(Given records begins)

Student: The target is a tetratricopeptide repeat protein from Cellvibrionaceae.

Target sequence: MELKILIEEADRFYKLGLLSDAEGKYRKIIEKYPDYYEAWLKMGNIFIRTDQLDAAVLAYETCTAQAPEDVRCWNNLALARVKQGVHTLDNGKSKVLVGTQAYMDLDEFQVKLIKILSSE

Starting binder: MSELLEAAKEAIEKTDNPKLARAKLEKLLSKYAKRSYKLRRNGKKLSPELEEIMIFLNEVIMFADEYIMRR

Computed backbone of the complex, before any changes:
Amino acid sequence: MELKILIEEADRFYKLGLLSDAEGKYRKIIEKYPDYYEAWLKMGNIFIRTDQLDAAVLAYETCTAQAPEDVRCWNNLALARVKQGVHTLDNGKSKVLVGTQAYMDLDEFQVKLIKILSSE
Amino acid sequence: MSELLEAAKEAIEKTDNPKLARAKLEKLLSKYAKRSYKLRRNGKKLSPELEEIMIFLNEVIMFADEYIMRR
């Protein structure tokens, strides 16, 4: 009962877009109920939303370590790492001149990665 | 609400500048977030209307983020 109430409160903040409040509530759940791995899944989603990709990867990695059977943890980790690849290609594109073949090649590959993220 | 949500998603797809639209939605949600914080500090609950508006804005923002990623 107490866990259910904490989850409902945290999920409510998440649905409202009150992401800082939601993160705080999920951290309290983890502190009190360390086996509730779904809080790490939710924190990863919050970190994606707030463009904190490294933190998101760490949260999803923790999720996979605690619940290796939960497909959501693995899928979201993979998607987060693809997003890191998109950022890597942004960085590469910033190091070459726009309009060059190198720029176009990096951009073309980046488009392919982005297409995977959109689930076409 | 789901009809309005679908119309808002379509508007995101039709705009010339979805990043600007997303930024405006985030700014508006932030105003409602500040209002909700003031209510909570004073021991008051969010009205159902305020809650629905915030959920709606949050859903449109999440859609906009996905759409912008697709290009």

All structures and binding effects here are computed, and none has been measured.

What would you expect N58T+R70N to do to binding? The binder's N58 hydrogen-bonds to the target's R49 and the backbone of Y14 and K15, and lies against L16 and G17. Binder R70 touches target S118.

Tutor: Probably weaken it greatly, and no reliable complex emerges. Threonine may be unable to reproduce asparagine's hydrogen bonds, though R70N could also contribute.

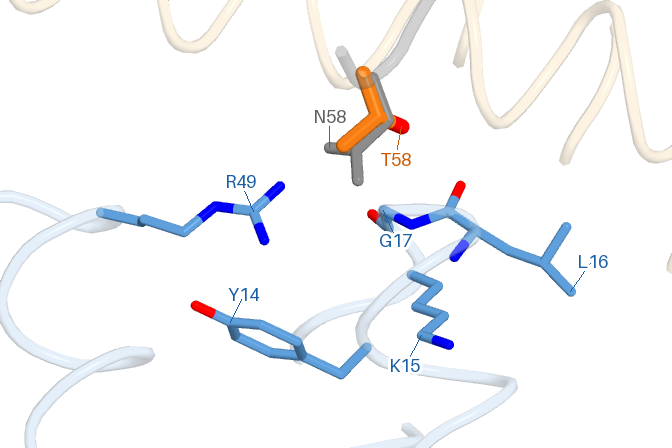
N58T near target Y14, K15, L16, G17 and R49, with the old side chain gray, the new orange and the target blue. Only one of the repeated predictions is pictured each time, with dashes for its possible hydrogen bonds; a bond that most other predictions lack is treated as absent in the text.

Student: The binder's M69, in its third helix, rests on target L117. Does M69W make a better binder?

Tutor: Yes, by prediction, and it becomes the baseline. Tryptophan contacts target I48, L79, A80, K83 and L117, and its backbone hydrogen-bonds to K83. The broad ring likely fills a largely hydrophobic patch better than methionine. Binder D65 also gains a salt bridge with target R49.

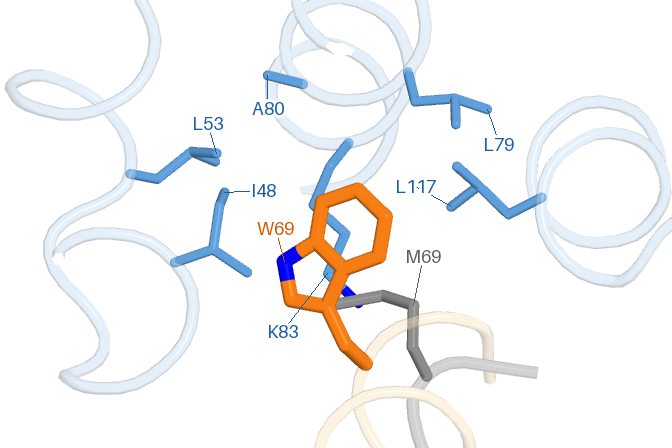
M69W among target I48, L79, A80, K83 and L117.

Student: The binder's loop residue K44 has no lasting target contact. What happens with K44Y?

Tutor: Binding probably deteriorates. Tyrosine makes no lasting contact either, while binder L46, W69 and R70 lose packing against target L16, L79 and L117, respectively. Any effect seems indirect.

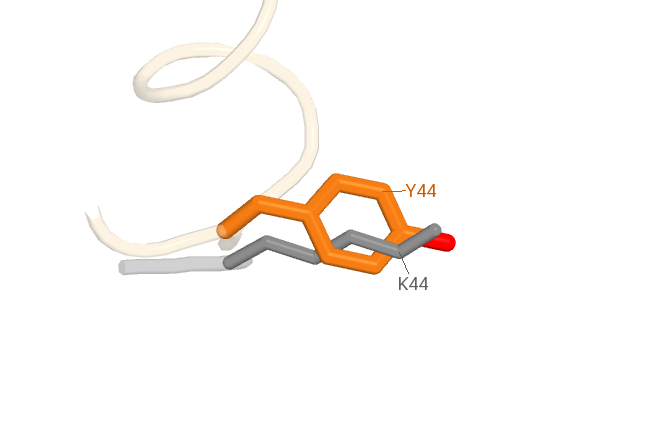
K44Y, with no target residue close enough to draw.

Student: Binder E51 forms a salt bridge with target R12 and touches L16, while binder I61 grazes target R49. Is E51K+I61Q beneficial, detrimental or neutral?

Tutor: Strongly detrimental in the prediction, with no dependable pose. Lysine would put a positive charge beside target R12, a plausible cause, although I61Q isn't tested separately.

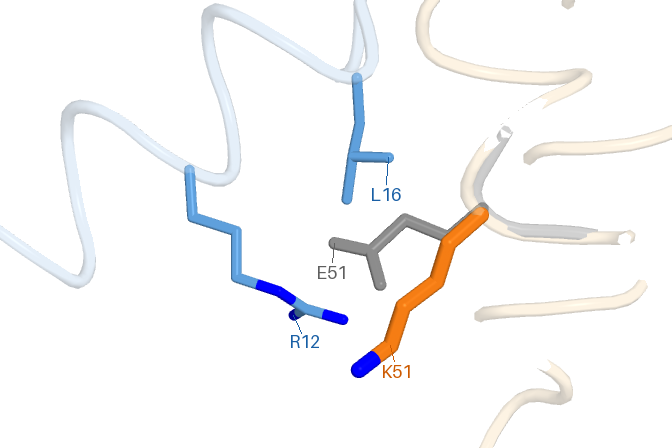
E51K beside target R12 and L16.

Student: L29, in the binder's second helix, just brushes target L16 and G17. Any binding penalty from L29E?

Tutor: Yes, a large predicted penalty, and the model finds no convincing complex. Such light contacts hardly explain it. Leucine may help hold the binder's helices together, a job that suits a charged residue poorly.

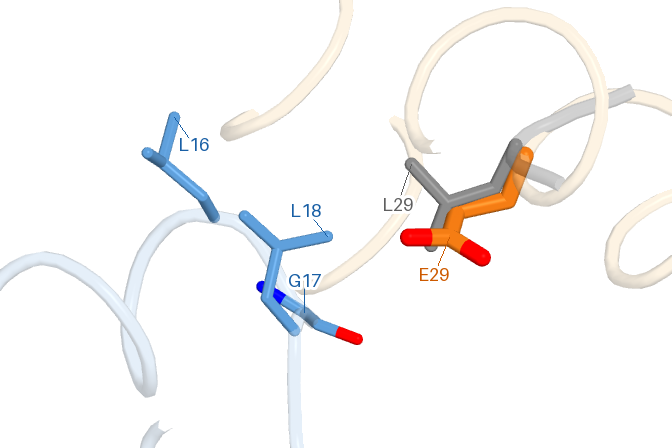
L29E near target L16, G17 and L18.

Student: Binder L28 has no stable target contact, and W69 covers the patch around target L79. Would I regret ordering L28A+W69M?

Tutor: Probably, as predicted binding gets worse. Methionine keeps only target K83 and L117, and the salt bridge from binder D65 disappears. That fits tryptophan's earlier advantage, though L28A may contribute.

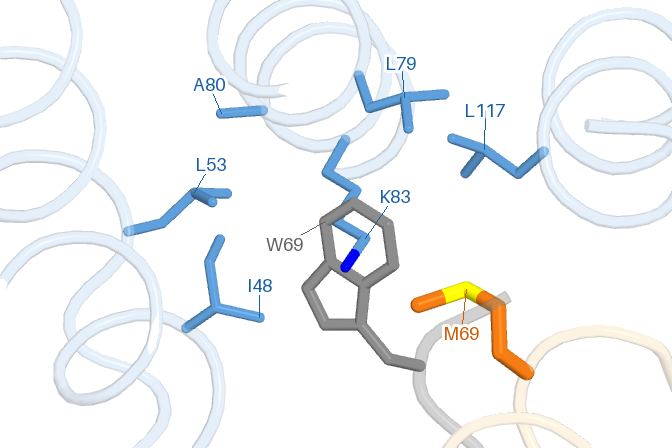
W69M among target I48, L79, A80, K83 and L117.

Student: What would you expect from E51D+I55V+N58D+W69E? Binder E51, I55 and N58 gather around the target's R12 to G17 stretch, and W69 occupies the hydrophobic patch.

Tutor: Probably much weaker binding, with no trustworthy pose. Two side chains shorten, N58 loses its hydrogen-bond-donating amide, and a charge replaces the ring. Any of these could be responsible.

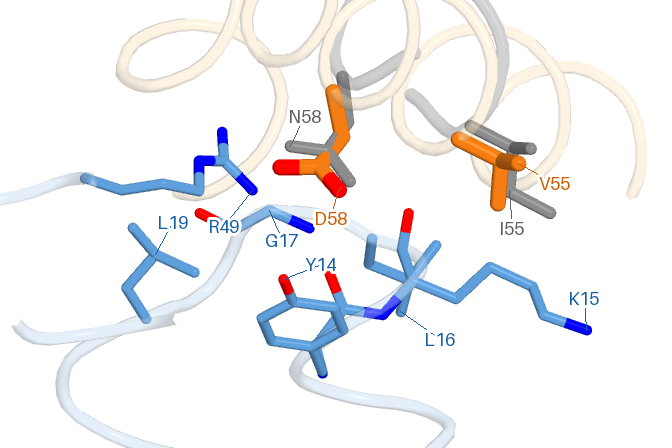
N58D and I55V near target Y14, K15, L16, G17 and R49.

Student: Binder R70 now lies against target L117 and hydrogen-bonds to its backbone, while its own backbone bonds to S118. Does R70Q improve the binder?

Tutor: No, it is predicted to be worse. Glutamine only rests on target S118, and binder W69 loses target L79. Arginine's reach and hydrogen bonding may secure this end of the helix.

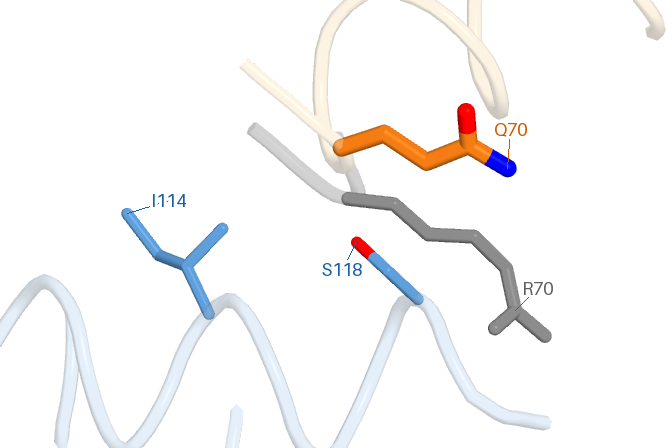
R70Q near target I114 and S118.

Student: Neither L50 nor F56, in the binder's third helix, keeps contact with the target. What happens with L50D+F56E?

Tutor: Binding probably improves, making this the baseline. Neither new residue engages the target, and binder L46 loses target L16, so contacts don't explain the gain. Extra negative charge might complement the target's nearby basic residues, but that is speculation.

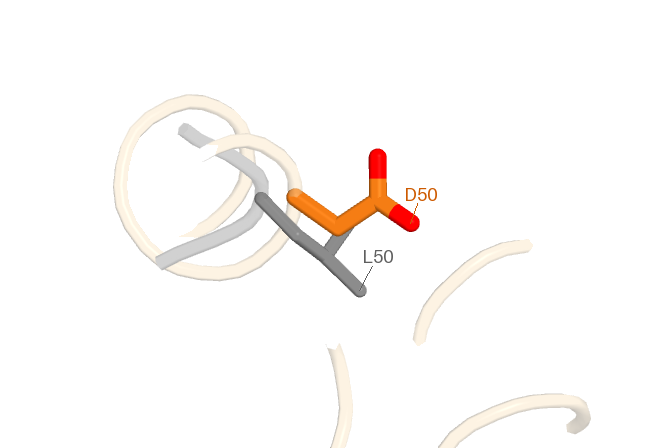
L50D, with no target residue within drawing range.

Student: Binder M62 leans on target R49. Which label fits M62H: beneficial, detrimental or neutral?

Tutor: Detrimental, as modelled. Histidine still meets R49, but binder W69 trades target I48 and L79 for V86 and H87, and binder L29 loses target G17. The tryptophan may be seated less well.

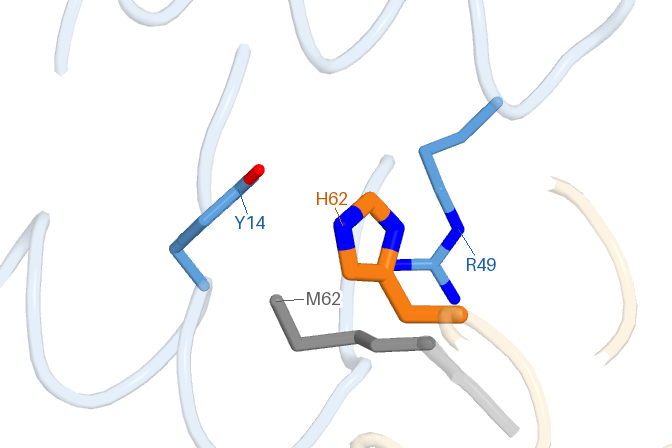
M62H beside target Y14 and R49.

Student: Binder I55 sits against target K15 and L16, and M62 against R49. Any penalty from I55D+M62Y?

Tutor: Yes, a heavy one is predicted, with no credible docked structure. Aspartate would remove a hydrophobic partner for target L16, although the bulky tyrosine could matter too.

(Given records ends)

The records above, minus their pictures, are to be returned word for word.

Student: The target is a tetratricopeptide repeat protein from Cellvibrionaceae.

Target sequence: MELKILIEEADRFYKLGLLSDAEGKYRKIIEKYPDYYEAWLKMGNIFIRTDQLDAAVLAYETCTAQAPEDVRCWNNLALARVKQGVHTLDNGKSKVLVGTQAYMDLDEFQVKLIKILSSE

Starting binder: MSELLEAAKEAIEKTDNPKLARAKLEKLLSKYAKRSYKLRRNGKKLSPELEEIMIFLNEVIMFADEYIMRR

Computed backbone of the complex, before any changes:
Amino acid sequence: MELKILIEEADRFYKLGLLSDAEGKYRKIIEKYPDYYEAWLKMGNIFIRTDQLDAAVLAYETCTAQAPEDVRCWNNLALARVKQGVHTLDNGKSKVLVGTQAYMDLDEFQVKLIKILSSE
Amino acid sequence: MSELLEAAKEAIEKTDNPKLARAKLEKLLSKYAKRSYKLRRNGKKLSPELEEIMIFLNEVIMFADEYIMRR
């Protein structure tokens, strides 16, 4: 009962877009109920939303370590790492001149990665 | 609400500048977030209307983020 109430409160903040409040509530759940791995899944989603990709990867990695059977943890980790690849290609594109073949090649590959993220 | 949500998603797809639209939605949600914080500090609950508006804005923002990623 107490866990259910904490989850409902945290999920409510998440649905409202009150992401800082939601993160705080999920951290309290983890502190009190360390086996509730779904809080790490939710924190990863919050970190994606707030463009904190490294933190998101760490949260999803923790999720996979605690619940290796939960497909959501693995899928979201993979998607987060693809997003890191998109950022890597942004960085590469910033190091070459726009309009060059190198720029176009990096951009073309980046488009392919982005297409995977959109689930076409 | 789901009809309005679908119309808002379509508007995101039709705009010339979805990043600007997303930024405006985030700014508006932030105003409602500040209002909700003031209510909570004073021991008051969010009205159902305020809650629905915030959920709606949050859903449109999440859609906009996905759409912008697709290009």

All structures and binding effects here are computed, and none has been measured.

What would you expect N58T+R70N to do to binding? The binder's N58 hydrogen-bonds to the target's R49 and the backbone of Y14 and K15, and lies against L16 and G17. Binder R70 touches target S118.

Tutor: Probably weaken it greatly, and no reliable complex emerges. Threonine may be unable to reproduce asparagine's hydrogen bonds, though R70N could also contribute.

N58T near target Y14, K15, L16, G17 and R49, with the old side chain gray, the new orange and the target blue. Only one of the repeated predictions is pictured each time, with dashes for its possible hydrogen bonds; a bond that most other predictions lack is treated as absent in the text.

Student: The binder's M69, in its third helix, rests on target L117. Does M69W make a better binder?

Tutor: Yes, by prediction, and it becomes the baseline. Tryptophan contacts target I48, L79, A80, K83 and L117, and its backbone hydrogen-bonds to K83. The broad ring likely fills a largely hydrophobic patch better than methionine. Binder D65 also gains a salt bridge with target R49.

M69W among target I48, L79, A80, K83 and L117.

Student: The binder's loop residue K44 has no lasting target contact. What happens with K44Y?

Tutor: Binding probably deteriorates. Tyrosine makes no lasting contact either, while binder L46, W69 and R70 lose packing against target L16, L79 and L117, respectively. Any effect seems indirect.

K44Y, with no target residue close enough to draw.

Student: Binder E51 forms a salt bridge with target R12 and touches L16, while binder I61 grazes target R49. Is E51K+I61Q beneficial, detrimental or neutral?

Tutor: Strongly detrimental in the prediction, with no dependable pose. Lysine would put a positive charge beside target R12, a plausible cause, although I61Q isn't tested separately.

E51K beside target R12 and L16.

Student: L29, in the binder's second helix, just brushes target L16 and G17. Any binding penalty from L29E?

Tutor: Yes, a large predicted penalty, and the model finds no convincing complex. Such light contacts hardly explain it. Leucine may help hold the binder's helices together, a job that suits a charged residue poorly.

L29E near target L16, G17 and L18.

Student: Binder L28 has no stable target contact, and W69 covers the patch around target L79. Would I regret ordering L28A+W69M?

Tutor: Probably, as predicted binding gets worse. Methionine keeps only target K83 and L117, and the salt bridge from binder D65 disappears. That fits tryptophan's earlier advantage, though L28A may contribute.

W69M among target I48, L79, A80, K83 and L117.

Student: What would you expect from E51D+I55V+N58D+W69E? Binder E51, I55 and N58 gather around the target's R12 to G17 stretch, and W69 occupies the hydrophobic patch.

Tutor: Probably much weaker binding, with no trustworthy pose. Two side chains shorten, N58 loses its hydrogen-bond-donating amide, and a charge replaces the ring. Any of these could be responsible.

N58D and I55V near target Y14, K15, L16, G17 and R49.

Student: Binder R70 now lies against target L117 and hydrogen-bonds to its backbone, while its own backbone bonds to S118. Does R70Q improve the binder?

Tutor: No, it is predicted to be worse. Glutamine only rests on target S118, and binder W69 loses target L79. Arginine's reach and hydrogen bonding may secure this end of the helix.

R70Q near target I114 and S118.

Student: Neither L50 nor F56, in the binder's third helix, keeps contact with the target. What happens with L50D+F56E?

Tutor: Binding probably improves, making this the baseline. Neither new residue engages the target, and binder L46 loses target L16, so contacts don't explain the gain. Extra negative charge might complement the target's nearby basic residues, but that is speculation.

L50D, with no target residue within drawing range.

Student: Binder M62 leans on target R49. Which label fits M62H: beneficial, detrimental or neutral?

Tutor: Detrimental, as modelled. Histidine still meets R49, but binder W69 trades target I48 and L79 for V86 and H87, and binder L29 loses target G17. The tryptophan may be seated less well.

M62H beside target Y14 and R49.

Student: Binder I55 sits against target K15 and L16, and M62 against R49. Any penalty from I55D+M62Y?

Tutor: Yes, a heavy one is predicted, with no credible docked structure. Aspartate would remove a hydrophobic partner for target L16, although the bulky tyrosine could matter too.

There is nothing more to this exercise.